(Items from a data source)
◆ ◆ ◆ ◆ ◆ ◆ ◆
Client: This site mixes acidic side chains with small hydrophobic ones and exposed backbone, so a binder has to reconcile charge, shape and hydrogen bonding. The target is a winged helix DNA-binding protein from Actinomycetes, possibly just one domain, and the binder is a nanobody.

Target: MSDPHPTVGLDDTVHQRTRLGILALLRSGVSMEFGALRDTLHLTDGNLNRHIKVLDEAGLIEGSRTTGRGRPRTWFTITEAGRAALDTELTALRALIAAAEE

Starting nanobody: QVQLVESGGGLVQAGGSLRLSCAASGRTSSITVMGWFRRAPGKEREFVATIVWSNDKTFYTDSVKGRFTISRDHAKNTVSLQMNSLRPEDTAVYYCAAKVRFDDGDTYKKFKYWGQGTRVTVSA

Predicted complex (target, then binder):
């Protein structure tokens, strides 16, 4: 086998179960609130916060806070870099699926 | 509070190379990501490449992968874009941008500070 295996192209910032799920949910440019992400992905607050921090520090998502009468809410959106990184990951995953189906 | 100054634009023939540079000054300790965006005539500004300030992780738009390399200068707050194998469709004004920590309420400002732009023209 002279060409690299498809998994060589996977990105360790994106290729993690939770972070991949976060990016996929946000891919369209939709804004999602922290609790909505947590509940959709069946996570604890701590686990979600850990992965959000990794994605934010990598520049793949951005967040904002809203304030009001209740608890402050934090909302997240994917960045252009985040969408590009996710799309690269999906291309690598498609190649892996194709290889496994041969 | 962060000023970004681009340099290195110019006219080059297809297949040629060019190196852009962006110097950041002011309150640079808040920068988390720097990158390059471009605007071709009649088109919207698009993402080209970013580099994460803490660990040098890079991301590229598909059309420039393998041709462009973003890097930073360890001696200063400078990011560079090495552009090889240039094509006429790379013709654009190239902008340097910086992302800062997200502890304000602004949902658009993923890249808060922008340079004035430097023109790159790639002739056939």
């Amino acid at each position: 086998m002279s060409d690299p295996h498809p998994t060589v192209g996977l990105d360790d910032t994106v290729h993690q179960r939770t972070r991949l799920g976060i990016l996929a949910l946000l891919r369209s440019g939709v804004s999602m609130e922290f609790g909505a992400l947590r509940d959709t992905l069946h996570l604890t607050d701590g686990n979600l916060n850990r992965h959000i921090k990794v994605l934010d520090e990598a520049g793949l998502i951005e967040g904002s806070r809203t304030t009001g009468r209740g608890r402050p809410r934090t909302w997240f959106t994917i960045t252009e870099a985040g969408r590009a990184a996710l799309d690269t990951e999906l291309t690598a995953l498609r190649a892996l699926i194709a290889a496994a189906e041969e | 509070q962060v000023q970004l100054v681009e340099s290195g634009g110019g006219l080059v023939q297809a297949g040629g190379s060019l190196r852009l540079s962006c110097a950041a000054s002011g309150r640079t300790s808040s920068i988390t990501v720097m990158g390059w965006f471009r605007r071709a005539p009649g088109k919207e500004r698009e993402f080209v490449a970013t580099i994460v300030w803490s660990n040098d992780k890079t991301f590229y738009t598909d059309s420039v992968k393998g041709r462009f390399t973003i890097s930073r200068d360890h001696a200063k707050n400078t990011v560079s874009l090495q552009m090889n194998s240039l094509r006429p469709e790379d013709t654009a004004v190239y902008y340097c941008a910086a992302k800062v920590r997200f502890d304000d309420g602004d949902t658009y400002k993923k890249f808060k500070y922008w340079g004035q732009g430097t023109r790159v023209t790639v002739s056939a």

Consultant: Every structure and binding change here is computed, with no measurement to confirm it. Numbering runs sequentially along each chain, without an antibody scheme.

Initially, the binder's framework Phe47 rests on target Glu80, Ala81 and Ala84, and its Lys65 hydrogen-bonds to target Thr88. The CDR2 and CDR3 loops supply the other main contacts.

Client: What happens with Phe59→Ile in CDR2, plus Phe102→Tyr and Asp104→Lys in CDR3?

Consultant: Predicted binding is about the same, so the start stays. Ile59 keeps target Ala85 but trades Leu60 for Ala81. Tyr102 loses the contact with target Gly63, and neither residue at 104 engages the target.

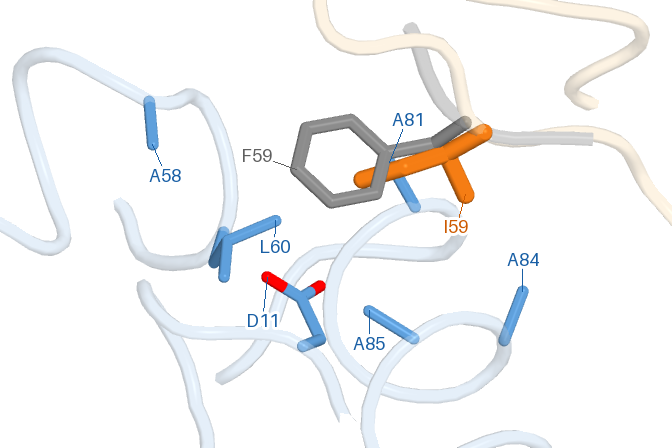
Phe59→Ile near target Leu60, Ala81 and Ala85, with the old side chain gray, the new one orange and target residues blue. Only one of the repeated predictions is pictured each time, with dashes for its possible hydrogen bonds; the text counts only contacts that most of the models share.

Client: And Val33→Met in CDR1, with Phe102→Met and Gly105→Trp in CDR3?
◆ ◆ ◆ ◆ ◆ ◆ ◆
TASK INSTRUCTIONS - An exact repetition of all the records above is required, excluding the pictures.

RESPONSE -
Client: This site mixes acidic side chains with small hydrophobic ones and exposed backbone, so a binder has to reconcile charge, shape and hydrogen bonding. The target is a winged helix DNA-binding protein from Actinomycetes, possibly just one domain, and the binder is a nanobody.

Target: MSDPHPTVGLDDTVHQRTRLGILALLRSGVSMEFGALRDTLHLTDGNLNRHIKVLDEAGLIEGSRTTGRGRPRTWFTITEAGRAALDTELTALRALIAAAEE

Starting nanobody: QVQLVESGGGLVQAGGSLRLSCAASGRTSSITVMGWFRRAPGKEREFVATIVWSNDKTFYTDSVKGRFTISRDHAKNTVSLQMNSLRPEDTAVYYCAAKVRFDDGDTYKKFKYWGQGTRVTVSA

Predicted complex (target, then binder):
């Protein structure tokens, strides 16, 4: 086998179960609130916060806070870099699926 | 509070190379990501490449992968874009941008500070 295996192209910032799920949910440019992400992905607050921090520090998502009468809410959106990184990951995953189906 | 100054634009023939540079000054300790965006005539500004300030992780738009390399200068707050194998469709004004920590309420400002732009023209 002279060409690299498809998994060589996977990105360790994106290729993690939770972070991949976060990016996929946000891919369209939709804004999602922290609790909505947590509940959709069946996570604890701590686990979600850990992965959000990794994605934010990598520049793949951005967040904002809203304030009001209740608890402050934090909302997240994917960045252009985040969408590009996710799309690269999906291309690598498609190649892996194709290889496994041969 | 962060000023970004681009340099290195110019006219080059297809297949040629060019190196852009962006110097950041002011309150640079808040920068988390720097990158390059471009605007071709009649088109919207698009993402080209970013580099994460803490660990040098890079991301590229598909059309420039393998041709462009973003890097930073360890001696200063400078990011560079090495552009090889240039094509006429790379013709654009190239902008340097910086992302800062997200502890304000602004949902658009993923890249808060922008340079004035430097023109790159790639002739056939």
């Amino acid at each position: 086998m002279s060409d690299p295996h498809p998994t060589v192209g996977l990105d360790d910032t994106v290729h993690q179960r939770t972070r991949l799920g976060i990016l996929a949910l946000l891919r369209s440019g939709v804004s999602m609130e922290f609790g909505a992400l947590r509940d959709t992905l069946h996570l604890t607050d701590g686990n979600l916060n850990r992965h959000i921090k990794v994605l934010d520090e990598a520049g793949l998502i951005e967040g904002s806070r809203t304030t009001g009468r209740g608890r402050p809410r934090t909302w997240f959106t994917i960045t252009e870099a985040g969408r590009a990184a996710l799309d690269t990951e999906l291309t690598a995953l498609r190649a892996l699926i194709a290889a496994a189906e041969e | 509070q962060v000023q970004l100054v681009e340099s290195g634009g110019g006219l080059v023939q297809a297949g040629g190379s060019l190196r852009l540079s962006c110097a950041a000054s002011g309150r640079t300790s808040s920068i988390t990501v720097m990158g390059w965006f471009r605007r071709a005539p009649g088109k919207e500004r698009e993402f080209v490449a970013t580099i994460v300030w803490s660990n040098d992780k890079t991301f590229y738009t598909d059309s420039v992968k393998g041709r462009f390399t973003i890097s930073r200068d360890h001696a200063k707050n400078t990011v560079s874009l090495q552009m090889n194998s240039l094509r006429p469709e790379d013709t654009a004004v190239y902008y340097c941008a910086a992302k800062v920590r997200f502890d304000d309420g602004d949902t658009y400002k993923k890249f808060k500070y922008w340079g004035q732009g430097t023109r790159v023209t790639v002739s056939a």

Consultant: Every structure and binding change here is computed, with no measurement to confirm it. Numbering runs sequentially along each chain, without an antibody scheme.

Initially, the binder's framework Phe47 rests on target Glu80, Ala81 and Ala84, and its Lys65 hydrogen-bonds to target Thr88. The CDR2 and CDR3 loops supply the other main contacts.

Client: What happens with Phe59→Ile in CDR2, plus Phe102→Tyr and Asp104→Lys in CDR3?

Consultant: Predicted binding is about the same, so the start stays. Ile59 keeps target Ala85 but trades Leu60 for Ala81. Tyr102 loses the contact with target Gly63, and neither residue at 104 engages the target.

Phe59→Ile near target Leu60, Ala81 and Ala85, with the old side chain gray, the new one orange and target residues blue. Only one of the repeated predictions is pictured each time, with dashes for its possible hydrogen bonds; the text counts only contacts that most of the models share.

Client: And Val33→Met in CDR1, with Phe102→Met and Gly105→Trp in CDR3?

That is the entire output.